Personal information
- Full name: Muhammad Hanif Wijaya
- Born: 22 August 1996 (age 29) Jambi, Indonesia
- Height: 1.71 m (5 ft 7 in)
- Weight: 70 kg (154 lb)

Sport
- Country: Indonesia
- Sport: Archery
- Event: Recurve

= Muhammad Hanif Wijaya =

Indonesian archer

Muhammad Hanif Wijaya (born 22 November 1996) is an Indonesian competitive archer. He competed as a member of the Indonesian archery squad in major international tournaments, spanning the World Championships, Asian Championships, and the 2016 Summer Olympics.

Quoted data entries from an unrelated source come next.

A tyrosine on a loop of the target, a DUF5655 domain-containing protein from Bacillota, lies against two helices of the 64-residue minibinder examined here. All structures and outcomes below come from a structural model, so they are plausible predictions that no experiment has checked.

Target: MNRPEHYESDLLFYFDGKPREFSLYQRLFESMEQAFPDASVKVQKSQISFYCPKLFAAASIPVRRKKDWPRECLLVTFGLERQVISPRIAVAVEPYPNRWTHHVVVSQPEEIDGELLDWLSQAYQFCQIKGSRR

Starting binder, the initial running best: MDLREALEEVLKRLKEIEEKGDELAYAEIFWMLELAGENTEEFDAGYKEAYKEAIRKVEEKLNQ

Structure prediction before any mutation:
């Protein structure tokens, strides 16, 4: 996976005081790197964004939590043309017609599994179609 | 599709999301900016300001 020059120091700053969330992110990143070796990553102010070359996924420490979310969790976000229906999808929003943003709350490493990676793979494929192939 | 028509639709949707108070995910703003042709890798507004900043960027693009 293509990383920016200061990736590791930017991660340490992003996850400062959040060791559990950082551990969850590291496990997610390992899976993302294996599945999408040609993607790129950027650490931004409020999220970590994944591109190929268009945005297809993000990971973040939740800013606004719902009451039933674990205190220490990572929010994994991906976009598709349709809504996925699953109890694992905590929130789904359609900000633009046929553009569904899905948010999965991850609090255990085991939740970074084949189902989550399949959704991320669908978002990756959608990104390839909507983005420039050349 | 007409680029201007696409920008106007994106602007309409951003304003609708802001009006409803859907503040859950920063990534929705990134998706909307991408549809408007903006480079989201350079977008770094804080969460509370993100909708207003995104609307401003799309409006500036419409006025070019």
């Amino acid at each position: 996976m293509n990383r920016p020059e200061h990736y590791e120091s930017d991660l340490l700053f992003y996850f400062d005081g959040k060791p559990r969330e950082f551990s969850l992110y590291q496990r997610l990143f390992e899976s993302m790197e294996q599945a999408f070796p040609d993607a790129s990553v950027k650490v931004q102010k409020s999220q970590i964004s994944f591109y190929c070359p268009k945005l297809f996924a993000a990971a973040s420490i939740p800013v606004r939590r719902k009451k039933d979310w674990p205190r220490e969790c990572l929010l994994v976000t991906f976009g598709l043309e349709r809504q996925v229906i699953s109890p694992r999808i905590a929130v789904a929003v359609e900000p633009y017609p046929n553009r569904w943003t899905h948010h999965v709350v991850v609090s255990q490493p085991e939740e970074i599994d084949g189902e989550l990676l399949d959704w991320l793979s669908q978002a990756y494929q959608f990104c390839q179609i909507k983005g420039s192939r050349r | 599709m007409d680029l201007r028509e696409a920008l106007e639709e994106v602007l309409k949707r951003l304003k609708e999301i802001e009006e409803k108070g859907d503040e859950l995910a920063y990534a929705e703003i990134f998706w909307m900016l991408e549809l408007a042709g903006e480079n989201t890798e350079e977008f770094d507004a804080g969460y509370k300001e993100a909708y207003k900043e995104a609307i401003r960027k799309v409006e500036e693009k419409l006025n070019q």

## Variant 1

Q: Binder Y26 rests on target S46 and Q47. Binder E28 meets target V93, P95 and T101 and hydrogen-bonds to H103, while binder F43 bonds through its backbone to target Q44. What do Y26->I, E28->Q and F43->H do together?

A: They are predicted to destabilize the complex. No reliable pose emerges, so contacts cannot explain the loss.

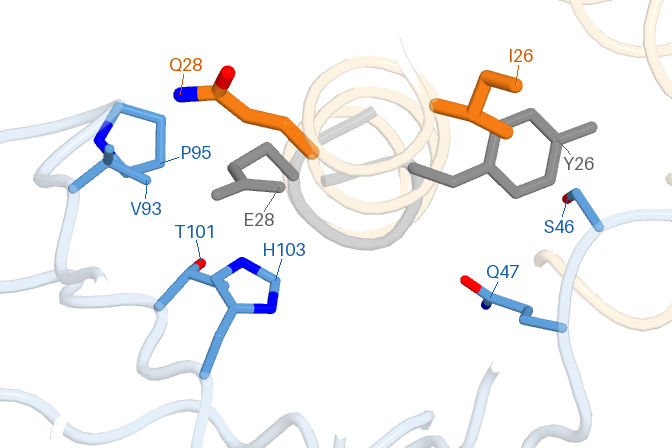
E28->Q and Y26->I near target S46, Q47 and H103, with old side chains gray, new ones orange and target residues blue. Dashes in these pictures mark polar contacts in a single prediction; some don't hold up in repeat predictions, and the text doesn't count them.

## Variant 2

Wijaya was selected to compete for Indonesia at the 2016 Summer Olympics in Rio de Janeiro, shooting in both individual and team recurve tournaments. First, Wijaya amassed a total of 647 points out of a maximum 720 to obtain a forty-ninth seed heading to the knockout stage, along with his team's score of 1,962 collected from the classification round. Sitting at tenth in the men's team recurve, Wijaya and his compatriots Riau Ega Agatha and Hendra Purnama put up a more tremendous effort by trouncing Chinese Taipei in the opening round, before they faced their quarterfinal match against the Americans, which led to the trio's early departure from the competition at 2–6. In the men's individual recurve, Wijaya succumbed to the two-time medalist Mauro Nespoli of Italy in the opening round match with a score of 1–7.